> _TRY IT_:
The result should hold only the lines from the one with "Biochemist: Take heavy" through the final line of the data below, transcribed exactly, pictures left out.

(Entries taken from a collection)
§
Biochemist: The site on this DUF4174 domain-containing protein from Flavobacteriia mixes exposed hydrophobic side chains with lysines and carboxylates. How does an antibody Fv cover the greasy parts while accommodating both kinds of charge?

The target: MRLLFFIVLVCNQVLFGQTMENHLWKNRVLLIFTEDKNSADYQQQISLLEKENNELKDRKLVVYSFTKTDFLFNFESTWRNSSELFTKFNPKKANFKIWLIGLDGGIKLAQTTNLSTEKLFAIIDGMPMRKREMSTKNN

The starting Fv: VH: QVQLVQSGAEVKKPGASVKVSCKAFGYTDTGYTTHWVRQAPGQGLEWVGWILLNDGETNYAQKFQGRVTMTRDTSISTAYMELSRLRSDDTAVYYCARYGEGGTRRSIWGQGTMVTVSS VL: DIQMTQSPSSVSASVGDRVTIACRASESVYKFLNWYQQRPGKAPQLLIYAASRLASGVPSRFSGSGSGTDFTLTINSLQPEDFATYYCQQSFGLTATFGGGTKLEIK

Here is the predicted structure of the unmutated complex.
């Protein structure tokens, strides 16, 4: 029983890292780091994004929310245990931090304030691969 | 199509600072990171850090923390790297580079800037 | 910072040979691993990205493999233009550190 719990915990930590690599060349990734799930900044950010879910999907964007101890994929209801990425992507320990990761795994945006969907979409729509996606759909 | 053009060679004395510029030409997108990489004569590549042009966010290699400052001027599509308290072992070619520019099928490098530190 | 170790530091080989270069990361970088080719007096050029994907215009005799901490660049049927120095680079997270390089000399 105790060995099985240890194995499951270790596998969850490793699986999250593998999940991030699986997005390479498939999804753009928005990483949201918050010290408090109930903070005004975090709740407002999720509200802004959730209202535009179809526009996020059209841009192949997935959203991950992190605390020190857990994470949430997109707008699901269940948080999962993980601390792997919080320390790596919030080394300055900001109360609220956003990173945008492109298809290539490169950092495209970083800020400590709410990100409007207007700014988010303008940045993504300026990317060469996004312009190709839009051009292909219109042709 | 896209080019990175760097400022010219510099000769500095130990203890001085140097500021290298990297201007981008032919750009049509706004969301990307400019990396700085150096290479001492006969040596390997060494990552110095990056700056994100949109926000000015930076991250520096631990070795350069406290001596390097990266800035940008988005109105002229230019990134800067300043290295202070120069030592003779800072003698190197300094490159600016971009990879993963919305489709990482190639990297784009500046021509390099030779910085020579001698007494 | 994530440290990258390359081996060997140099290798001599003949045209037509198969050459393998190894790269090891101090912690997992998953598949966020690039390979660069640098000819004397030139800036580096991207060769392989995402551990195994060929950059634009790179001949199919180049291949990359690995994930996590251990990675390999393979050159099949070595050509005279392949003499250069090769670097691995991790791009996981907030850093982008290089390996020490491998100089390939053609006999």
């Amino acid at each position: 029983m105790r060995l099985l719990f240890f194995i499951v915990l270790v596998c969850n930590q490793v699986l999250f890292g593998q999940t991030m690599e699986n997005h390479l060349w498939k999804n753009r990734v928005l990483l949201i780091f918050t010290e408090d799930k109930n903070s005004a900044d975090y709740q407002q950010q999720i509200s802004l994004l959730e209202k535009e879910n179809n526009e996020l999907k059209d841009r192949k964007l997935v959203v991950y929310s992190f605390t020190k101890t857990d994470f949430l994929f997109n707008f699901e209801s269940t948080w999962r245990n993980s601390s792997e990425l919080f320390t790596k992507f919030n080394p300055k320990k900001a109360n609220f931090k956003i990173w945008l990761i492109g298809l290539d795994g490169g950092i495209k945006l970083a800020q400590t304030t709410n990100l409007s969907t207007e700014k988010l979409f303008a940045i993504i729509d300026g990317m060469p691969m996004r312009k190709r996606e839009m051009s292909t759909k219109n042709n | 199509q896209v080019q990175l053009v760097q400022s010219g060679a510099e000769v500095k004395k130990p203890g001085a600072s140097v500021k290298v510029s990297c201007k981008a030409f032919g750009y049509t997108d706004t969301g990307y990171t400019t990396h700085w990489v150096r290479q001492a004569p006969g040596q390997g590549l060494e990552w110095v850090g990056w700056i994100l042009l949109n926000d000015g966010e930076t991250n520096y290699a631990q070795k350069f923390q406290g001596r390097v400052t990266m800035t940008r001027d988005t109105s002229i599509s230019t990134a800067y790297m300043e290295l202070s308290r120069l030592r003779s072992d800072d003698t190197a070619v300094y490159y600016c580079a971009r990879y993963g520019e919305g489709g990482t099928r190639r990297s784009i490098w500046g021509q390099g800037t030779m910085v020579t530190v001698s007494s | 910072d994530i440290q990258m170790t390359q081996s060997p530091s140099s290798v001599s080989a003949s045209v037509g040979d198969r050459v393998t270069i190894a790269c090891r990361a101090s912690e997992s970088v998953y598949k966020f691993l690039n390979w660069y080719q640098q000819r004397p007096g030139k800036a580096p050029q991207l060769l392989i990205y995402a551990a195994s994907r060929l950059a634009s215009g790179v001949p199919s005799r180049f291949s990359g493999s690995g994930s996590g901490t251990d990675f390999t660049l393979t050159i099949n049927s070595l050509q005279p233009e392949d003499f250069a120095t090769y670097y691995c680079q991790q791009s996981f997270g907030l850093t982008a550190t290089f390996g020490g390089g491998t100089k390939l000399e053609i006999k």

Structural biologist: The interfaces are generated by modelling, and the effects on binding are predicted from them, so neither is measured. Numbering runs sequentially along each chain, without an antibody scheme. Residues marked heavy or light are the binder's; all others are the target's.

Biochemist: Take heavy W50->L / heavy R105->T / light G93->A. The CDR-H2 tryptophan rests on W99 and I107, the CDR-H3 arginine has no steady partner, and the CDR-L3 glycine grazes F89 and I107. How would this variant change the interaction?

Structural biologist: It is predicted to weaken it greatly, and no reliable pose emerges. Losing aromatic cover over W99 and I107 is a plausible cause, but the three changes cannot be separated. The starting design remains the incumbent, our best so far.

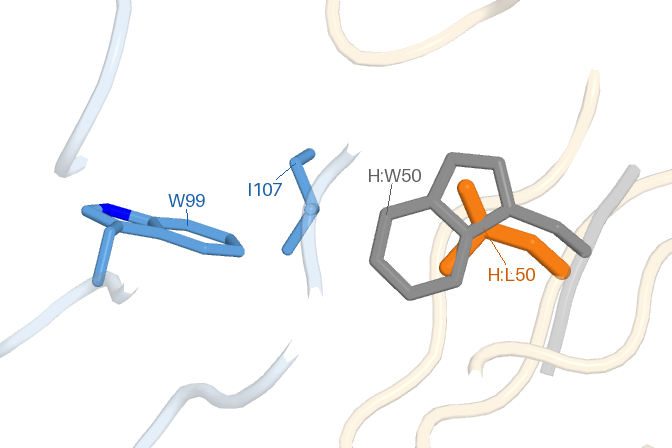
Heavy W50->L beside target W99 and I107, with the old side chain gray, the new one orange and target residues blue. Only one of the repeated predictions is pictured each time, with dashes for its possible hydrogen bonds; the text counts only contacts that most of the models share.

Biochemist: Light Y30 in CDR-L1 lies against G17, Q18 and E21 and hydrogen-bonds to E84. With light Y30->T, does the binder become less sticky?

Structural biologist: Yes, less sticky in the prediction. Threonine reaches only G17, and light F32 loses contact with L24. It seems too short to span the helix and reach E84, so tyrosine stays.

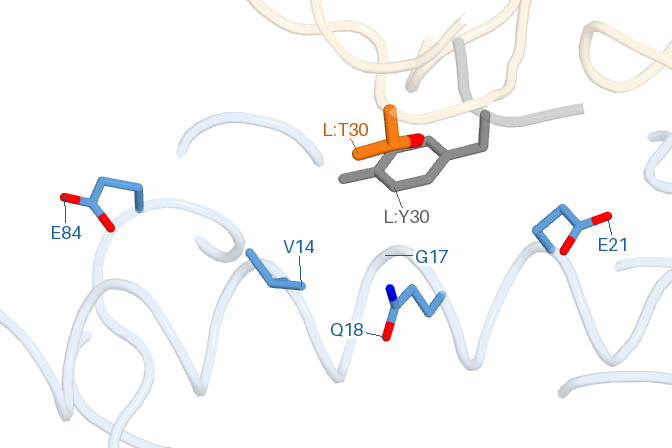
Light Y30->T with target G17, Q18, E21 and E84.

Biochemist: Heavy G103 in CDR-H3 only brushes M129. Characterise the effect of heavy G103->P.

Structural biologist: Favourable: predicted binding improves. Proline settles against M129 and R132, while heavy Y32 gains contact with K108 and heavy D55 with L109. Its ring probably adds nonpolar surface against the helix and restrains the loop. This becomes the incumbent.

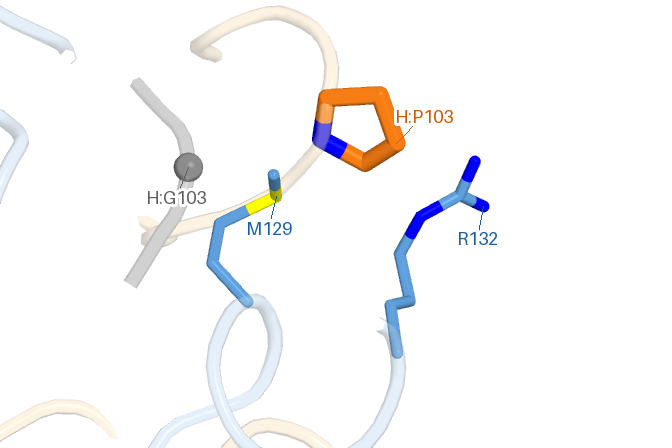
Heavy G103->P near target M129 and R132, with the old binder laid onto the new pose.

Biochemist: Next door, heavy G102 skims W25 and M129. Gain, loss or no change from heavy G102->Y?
§
> _SOLUTION FOR THIS EXERCISE_:
Biochemist: Take heavy W50->L / heavy R105->T / light G93->A. The CDR-H2 tryptophan rests on W99 and I107, the CDR-H3 arginine has no steady partner, and the CDR-L3 glycine grazes F89 and I107. How would this variant change the interaction?

Structural biologist: It is predicted to weaken it greatly, and no reliable pose emerges. Losing aromatic cover over W99 and I107 is a plausible cause, but the three changes cannot be separated. The starting design remains the incumbent, our best so far.

Heavy W50->L beside target W99 and I107, with the old side chain gray, the new one orange and target residues blue. Only one of the repeated predictions is pictured each time, with dashes for its possible hydrogen bonds; the text counts only contacts that most of the models share.

Biochemist: Light Y30 in CDR-L1 lies against G17, Q18 and E21 and hydrogen-bonds to E84. With light Y30->T, does the binder become less sticky?

Structural biologist: Yes, less sticky in the prediction. Threonine reaches only G17, and light F32 loses contact with L24. It seems too short to span the helix and reach E84, so tyrosine stays.

Light Y30->T with target G17, Q18, E21 and E84.

Biochemist: Heavy G103 in CDR-H3 only brushes M129. Characterise the effect of heavy G103->P.

Structural biologist: Favourable: predicted binding improves. Proline settles against M129 and R132, while heavy Y32 gains contact with K108 and heavy D55 with L109. Its ring probably adds nonpolar surface against the helix and restrains the loop. This becomes the incumbent.

Heavy G103->P near target M129 and R132, with the old binder laid onto the new pose.

Biochemist: Next door, heavy G102 skims W25 and M129. Gain, loss or no change from heavy G102->Y?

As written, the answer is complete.